• _Prompt_:
The exercise asks you to copy every line below in which "Amino" appears.

• _Records for the exercise_:

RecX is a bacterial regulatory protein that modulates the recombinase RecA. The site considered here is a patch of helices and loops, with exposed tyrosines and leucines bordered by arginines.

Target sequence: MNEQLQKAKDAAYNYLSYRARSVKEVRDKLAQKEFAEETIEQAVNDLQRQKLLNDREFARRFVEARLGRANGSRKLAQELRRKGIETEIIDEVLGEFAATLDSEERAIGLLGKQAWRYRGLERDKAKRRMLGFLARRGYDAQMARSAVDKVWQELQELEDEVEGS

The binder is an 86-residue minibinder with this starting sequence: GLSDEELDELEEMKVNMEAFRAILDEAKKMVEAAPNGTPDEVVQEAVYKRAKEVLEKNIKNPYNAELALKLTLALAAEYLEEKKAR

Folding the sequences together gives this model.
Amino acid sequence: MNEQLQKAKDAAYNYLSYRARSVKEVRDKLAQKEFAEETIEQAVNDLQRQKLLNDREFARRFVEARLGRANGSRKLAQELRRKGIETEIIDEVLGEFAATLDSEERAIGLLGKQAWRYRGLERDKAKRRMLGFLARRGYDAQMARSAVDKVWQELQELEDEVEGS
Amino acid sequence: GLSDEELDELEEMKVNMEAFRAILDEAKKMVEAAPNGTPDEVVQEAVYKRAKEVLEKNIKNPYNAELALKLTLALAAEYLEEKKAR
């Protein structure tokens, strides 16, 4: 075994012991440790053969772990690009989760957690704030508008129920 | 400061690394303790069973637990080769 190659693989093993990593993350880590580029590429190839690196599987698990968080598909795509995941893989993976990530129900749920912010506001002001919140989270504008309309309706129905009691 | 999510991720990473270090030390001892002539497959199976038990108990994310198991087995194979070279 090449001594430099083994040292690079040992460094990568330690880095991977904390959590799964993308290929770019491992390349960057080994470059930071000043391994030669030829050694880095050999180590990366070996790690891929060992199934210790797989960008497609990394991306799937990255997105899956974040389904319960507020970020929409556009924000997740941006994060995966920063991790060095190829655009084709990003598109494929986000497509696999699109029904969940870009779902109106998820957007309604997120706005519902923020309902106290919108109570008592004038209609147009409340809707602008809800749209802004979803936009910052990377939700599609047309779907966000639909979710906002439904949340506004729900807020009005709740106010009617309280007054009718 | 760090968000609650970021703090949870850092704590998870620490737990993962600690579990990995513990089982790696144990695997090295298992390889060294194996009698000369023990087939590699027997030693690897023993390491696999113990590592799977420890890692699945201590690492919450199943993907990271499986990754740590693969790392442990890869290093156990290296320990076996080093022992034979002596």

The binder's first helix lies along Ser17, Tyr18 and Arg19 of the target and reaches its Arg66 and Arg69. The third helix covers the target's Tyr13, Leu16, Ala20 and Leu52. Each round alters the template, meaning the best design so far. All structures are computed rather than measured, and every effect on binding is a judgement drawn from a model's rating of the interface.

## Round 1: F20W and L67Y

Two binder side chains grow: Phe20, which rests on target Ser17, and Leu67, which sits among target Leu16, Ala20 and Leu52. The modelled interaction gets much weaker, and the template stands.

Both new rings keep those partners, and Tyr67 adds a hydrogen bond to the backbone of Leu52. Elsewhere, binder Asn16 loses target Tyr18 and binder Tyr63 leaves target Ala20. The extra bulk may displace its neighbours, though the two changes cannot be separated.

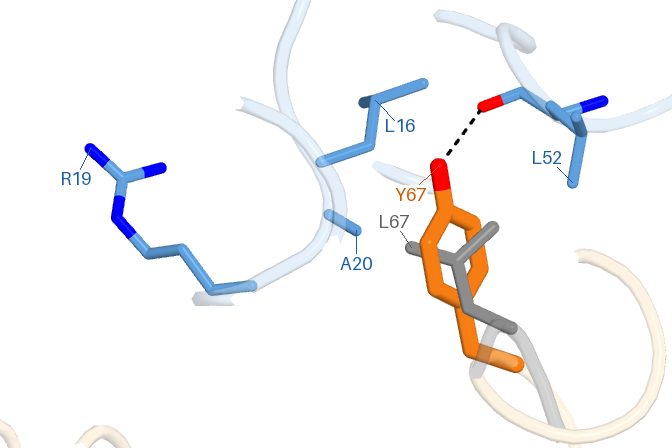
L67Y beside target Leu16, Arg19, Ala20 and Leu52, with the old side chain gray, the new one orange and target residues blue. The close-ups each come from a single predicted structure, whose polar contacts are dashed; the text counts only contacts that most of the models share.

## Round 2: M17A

• _Solution to this exercise_:
Amino acid sequence: MNEQLQKAKDAAYNYLSYRARSVKEVRDKLAQKEFAEETIEQAVNDLQRQKLLNDREFARRFVEARLGRANGSRKLAQELRRKGIETEIIDEVLGEFAATLDSEERAIGLLGKQAWRYRGLERDKAKRRMLGFLARRGYDAQMARSAVDKVWQELQELEDEVEGS
Amino acid sequence: GLSDEELDELEEMKVNMEAFRAILDEAKKMVEAAPNGTPDEVVQEAVYKRAKEVLEKNIKNPYNAELALKLTLALAAEYLEEKKAR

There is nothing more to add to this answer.